I completely disagree with the above. Due to the fact that the Kingdom belongs to the children of Israel not Jewish people. And in Judaism they don't even believe in Christ so how would they possibly know what Matthew or Christ was talking about. Plus Christ always said to the jew first which ment any man or woman that was born from the line of JUDAH. in rev. it has the name of ALL the children of Israel on the gates. So I think it is literal when speaking of the Kingdom being a actual place.

Malachi 3_16-18

Malachi 3_16-18's picture

Hi CLovelyMe,

Yes, the Kingdom is a literal place, and its main fulfillment is future, with a King, rulers under Him; a territory; loyal subjects; and laws (Zech:14:9; Isa:11:9; Isa:2:1-4; Rev:5:10).

Ultimately, God doesn’t limit anyone from being converted and being in His Kingdom, if upon His calling and opening of the mind (Jn:6:44) they are willing to change from their own ways to His. This is basically what Christ was saying through Paul, in Rom:2:9-11, when He states, “…to the Jew first and also to the Gentile.” For the most part, the Jews rejected Christ and His message, but God has a plan for all to come to Him (2 Pet:3:9; 1 Tim:2:4). Most people are not being called in this age. Had the Jews in Christ’s day understood His message, “they would not have crucified the Lord of glory” (1 Cor:2:8).
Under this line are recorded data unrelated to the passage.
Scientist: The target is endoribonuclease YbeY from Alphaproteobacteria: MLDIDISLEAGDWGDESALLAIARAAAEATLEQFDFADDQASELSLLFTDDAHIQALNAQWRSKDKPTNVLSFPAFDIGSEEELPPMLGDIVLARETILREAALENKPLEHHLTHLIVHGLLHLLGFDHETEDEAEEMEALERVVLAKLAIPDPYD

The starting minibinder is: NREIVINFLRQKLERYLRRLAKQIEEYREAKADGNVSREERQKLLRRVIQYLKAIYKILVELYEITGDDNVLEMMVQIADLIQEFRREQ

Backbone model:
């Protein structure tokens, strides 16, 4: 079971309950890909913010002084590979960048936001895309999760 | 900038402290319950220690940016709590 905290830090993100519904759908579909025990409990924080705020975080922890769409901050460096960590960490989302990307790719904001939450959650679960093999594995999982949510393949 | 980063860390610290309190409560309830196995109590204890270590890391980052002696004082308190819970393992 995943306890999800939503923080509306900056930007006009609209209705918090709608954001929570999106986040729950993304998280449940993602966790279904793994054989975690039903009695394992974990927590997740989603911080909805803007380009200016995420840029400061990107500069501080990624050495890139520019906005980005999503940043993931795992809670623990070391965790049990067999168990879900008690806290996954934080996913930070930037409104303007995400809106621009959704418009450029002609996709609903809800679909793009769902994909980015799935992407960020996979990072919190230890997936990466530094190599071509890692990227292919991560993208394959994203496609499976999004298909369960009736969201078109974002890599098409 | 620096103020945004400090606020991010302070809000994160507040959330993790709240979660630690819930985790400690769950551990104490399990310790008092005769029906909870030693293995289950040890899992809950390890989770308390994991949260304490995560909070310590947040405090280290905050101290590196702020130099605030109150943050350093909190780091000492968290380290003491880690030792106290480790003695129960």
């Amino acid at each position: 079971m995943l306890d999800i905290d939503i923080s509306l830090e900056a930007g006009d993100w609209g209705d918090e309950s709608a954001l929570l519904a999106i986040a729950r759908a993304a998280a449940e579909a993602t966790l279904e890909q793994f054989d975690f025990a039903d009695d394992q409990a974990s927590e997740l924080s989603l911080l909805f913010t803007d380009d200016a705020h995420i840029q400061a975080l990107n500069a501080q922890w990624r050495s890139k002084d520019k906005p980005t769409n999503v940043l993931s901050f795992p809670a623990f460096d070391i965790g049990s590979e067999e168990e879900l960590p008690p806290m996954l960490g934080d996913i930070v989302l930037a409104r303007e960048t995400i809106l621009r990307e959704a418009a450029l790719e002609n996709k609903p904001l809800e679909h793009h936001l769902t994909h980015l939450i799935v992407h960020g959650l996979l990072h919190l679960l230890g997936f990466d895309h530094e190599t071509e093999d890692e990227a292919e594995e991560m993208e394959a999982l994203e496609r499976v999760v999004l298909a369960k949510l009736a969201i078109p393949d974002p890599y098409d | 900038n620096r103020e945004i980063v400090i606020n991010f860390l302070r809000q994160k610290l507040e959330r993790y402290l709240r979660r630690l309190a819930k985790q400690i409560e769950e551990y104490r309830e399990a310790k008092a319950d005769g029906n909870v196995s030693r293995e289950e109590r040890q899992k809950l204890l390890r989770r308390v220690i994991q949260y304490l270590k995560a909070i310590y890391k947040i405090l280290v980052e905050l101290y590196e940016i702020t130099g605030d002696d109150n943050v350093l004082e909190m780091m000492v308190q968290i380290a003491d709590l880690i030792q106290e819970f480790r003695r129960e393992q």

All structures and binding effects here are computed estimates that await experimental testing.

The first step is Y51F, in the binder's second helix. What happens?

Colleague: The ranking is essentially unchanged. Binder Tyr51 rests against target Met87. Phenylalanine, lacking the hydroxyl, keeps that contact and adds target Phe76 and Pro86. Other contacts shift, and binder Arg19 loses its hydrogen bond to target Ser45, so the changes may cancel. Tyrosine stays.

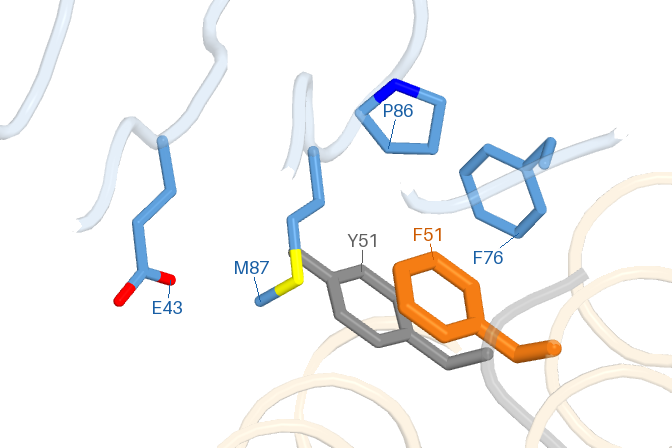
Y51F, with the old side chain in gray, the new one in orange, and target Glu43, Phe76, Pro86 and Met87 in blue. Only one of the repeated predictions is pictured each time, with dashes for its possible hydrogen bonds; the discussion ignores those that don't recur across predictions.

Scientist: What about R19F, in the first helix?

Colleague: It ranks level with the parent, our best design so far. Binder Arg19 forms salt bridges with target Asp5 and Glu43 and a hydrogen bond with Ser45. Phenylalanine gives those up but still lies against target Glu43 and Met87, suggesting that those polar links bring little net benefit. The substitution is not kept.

Strictly speaking, the Jewish people are part of Israel, as the tribe of Judah was one of the original 12 tribes. They were often referred to separately once Jeroboam and ten of the tribes rebelled against the rule of King Solomon’s son Rehoboam (1 kings 12:19-21). At the time, Rehoboam retained Judah and Benjamin. But in the future, Judah will again be included in the 12 tribes – hence the names of all the children of Israel (Jacob) on the gates of the city of New Jerusalem would include that of the tribe of Judah (Rev:12:12).

Also, a spiritual application of the term Israel describes all - even from a non-Israelite nation - who have been converted to God’s way of life (Rom:9:6-8, and verses 24-26).

Lena VanAusdle

Lena VanAusdle's picture

While it is true that Jews do not recognize Christ as the Messiah, many of the early Christians were, in fact, Jewish! Matthew was showing them respect for their beliefs by following this tradition. It has nothing to do with who the Kingdom belongs to (the saints of God, whether from the tribe of Judah or not).